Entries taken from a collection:
_ _ _

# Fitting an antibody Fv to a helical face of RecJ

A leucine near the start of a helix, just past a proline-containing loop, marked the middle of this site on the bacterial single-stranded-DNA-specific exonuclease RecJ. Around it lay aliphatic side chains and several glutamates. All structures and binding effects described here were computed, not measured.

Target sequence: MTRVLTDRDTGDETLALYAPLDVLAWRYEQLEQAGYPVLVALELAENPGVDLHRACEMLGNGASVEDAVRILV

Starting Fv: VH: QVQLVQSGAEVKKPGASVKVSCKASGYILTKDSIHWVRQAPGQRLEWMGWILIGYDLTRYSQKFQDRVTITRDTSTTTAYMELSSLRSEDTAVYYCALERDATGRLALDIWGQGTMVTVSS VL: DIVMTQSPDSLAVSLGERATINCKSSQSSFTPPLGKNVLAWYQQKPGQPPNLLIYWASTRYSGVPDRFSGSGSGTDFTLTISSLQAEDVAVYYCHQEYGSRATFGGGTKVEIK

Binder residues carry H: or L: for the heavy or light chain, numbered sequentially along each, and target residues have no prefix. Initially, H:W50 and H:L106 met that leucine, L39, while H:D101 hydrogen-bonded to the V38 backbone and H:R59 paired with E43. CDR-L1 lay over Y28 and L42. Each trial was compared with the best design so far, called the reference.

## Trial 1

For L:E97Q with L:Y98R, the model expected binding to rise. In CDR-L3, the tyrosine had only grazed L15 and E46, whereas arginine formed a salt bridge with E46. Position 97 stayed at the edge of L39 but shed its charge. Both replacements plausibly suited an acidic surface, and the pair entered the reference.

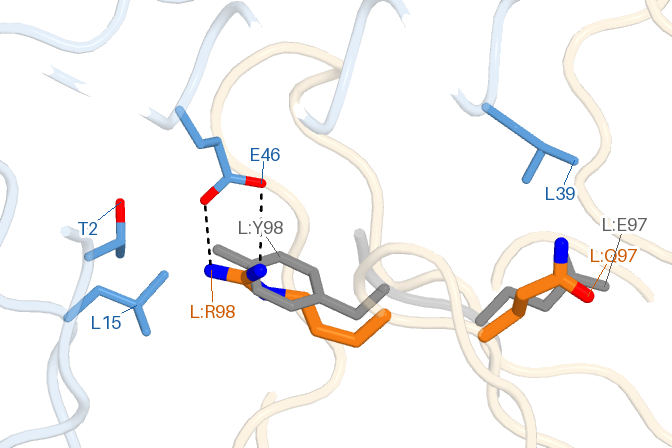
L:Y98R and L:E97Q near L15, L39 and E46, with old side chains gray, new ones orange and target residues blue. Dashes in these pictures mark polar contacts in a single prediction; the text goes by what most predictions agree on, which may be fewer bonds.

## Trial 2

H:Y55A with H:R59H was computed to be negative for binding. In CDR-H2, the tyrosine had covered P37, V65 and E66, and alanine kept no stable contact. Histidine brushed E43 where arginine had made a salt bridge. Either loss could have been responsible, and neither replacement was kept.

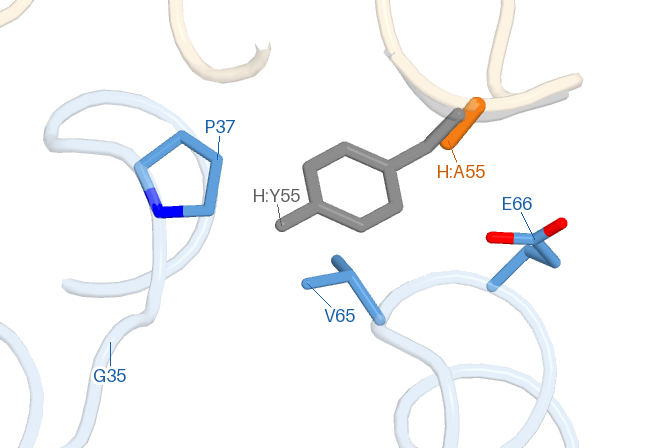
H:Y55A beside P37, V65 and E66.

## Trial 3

_ _ _

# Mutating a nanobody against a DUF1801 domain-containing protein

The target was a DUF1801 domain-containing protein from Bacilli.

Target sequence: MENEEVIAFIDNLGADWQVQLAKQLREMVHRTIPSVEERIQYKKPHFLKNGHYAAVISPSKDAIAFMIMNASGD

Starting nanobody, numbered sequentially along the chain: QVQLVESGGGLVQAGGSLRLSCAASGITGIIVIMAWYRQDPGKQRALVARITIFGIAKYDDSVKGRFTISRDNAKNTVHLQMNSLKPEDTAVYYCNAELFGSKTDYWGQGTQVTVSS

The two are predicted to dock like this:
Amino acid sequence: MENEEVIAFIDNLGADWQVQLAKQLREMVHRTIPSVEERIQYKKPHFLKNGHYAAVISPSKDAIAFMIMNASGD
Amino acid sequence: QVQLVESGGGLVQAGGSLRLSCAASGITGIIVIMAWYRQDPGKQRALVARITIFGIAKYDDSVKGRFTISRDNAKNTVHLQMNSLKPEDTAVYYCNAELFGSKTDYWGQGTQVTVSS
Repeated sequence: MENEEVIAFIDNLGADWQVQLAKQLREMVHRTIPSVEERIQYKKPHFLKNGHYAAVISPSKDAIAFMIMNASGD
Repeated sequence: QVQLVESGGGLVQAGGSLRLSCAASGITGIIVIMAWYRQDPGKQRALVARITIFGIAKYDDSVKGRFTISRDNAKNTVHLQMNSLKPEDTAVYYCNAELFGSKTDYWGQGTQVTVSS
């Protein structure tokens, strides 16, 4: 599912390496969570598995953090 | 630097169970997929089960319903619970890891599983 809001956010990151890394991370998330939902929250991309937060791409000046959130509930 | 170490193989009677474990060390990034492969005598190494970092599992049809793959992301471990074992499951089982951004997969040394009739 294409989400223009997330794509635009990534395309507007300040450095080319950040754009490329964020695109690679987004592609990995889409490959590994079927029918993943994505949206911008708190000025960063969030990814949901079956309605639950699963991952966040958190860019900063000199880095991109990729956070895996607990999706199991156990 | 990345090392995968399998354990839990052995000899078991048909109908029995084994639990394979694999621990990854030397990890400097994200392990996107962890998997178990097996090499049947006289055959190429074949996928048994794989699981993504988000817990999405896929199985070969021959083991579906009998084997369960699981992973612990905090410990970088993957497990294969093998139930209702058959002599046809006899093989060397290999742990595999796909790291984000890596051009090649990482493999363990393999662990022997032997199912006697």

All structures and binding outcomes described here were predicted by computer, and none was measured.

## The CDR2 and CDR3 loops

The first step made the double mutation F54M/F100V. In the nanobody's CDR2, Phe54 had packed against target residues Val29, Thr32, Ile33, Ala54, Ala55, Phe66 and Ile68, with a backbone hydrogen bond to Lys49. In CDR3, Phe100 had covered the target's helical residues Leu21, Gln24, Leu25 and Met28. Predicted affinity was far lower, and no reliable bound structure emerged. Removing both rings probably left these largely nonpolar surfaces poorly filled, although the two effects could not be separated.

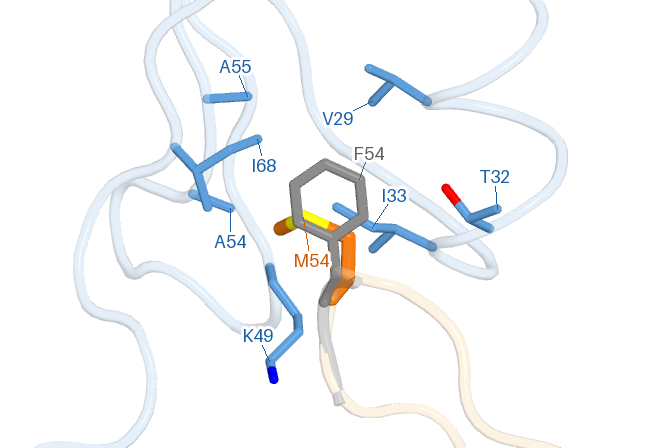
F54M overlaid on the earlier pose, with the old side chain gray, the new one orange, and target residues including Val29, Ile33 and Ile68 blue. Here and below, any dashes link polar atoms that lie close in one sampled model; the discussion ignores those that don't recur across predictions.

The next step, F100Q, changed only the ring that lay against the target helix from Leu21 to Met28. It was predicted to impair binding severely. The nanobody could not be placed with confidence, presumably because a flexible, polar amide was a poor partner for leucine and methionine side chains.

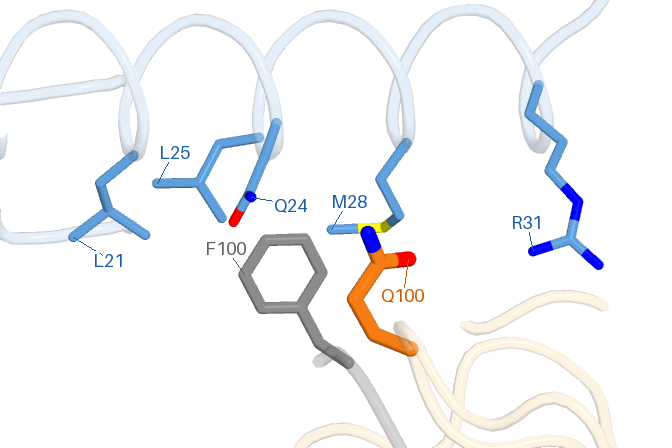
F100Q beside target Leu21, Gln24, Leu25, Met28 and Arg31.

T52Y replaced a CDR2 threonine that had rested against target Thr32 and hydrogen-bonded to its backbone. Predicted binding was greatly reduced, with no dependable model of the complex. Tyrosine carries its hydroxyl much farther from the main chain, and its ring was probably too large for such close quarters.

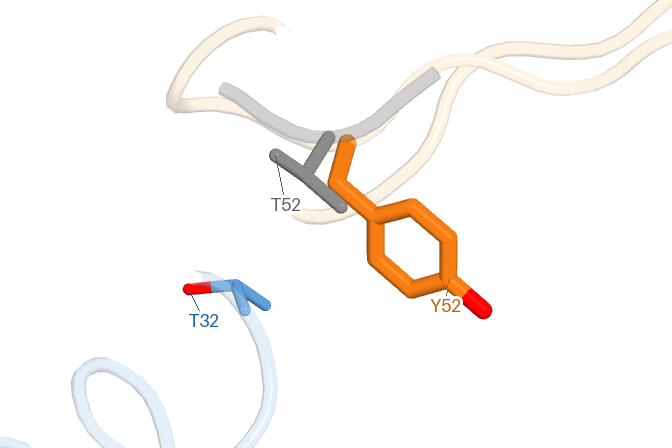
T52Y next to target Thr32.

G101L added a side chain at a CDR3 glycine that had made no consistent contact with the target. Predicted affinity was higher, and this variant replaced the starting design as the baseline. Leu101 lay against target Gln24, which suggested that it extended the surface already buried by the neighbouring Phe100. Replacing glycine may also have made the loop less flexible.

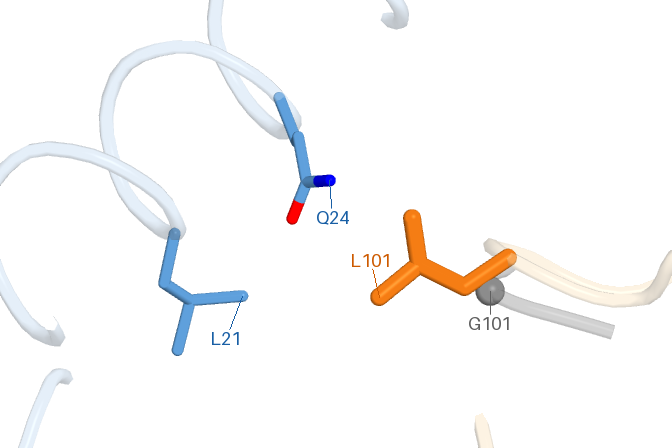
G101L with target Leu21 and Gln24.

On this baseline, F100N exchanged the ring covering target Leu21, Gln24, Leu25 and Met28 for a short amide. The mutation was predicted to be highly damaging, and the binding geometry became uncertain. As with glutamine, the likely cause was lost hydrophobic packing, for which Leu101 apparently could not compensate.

_ _ _

Activity: Would you transcribe the lines above exactly, going from the line bearing "F54M overlaid on" through the line bearing "On this baseline, F100N", and drop the pictures from the copy?

Solution to this task:
F54M overlaid on the earlier pose, with the old side chain gray, the new one orange, and target residues including Val29, Ile33 and Ile68 blue. Here and below, any dashes link polar atoms that lie close in one sampled model; the discussion ignores those that don't recur across predictions.

The next step, F100Q, changed only the ring that lay against the target helix from Leu21 to Met28. It was predicted to impair binding severely. The nanobody could not be placed with confidence, presumably because a flexible, polar amide was a poor partner for leucine and methionine side chains.

F100Q beside target Leu21, Gln24, Leu25, Met28 and Arg31.

T52Y replaced a CDR2 threonine that had rested against target Thr32 and hydrogen-bonded to its backbone. Predicted binding was greatly reduced, with no dependable model of the complex. Tyrosine carries its hydroxyl much farther from the main chain, and its ring was probably too large for such close quarters.

T52Y next to target Thr32.

G101L added a side chain at a CDR3 glycine that had made no consistent contact with the target. Predicted affinity was higher, and this variant replaced the starting design as the baseline. Leu101 lay against target Gln24, which suggested that it extended the surface already buried by the neighbouring Phe100. Replacing glycine may also have made the loop less flexible.

G101L with target Leu21 and Gln24.

On this baseline, F100N exchanged the ring covering target Leu21, Gln24, Leu25 and Met28 for a short amide. The mutation was predicted to be highly damaging, and the binding geometry became uncertain. As with glutamine, the likely cause was lost hydrophobic packing, for which Leu101 apparently could not compensate.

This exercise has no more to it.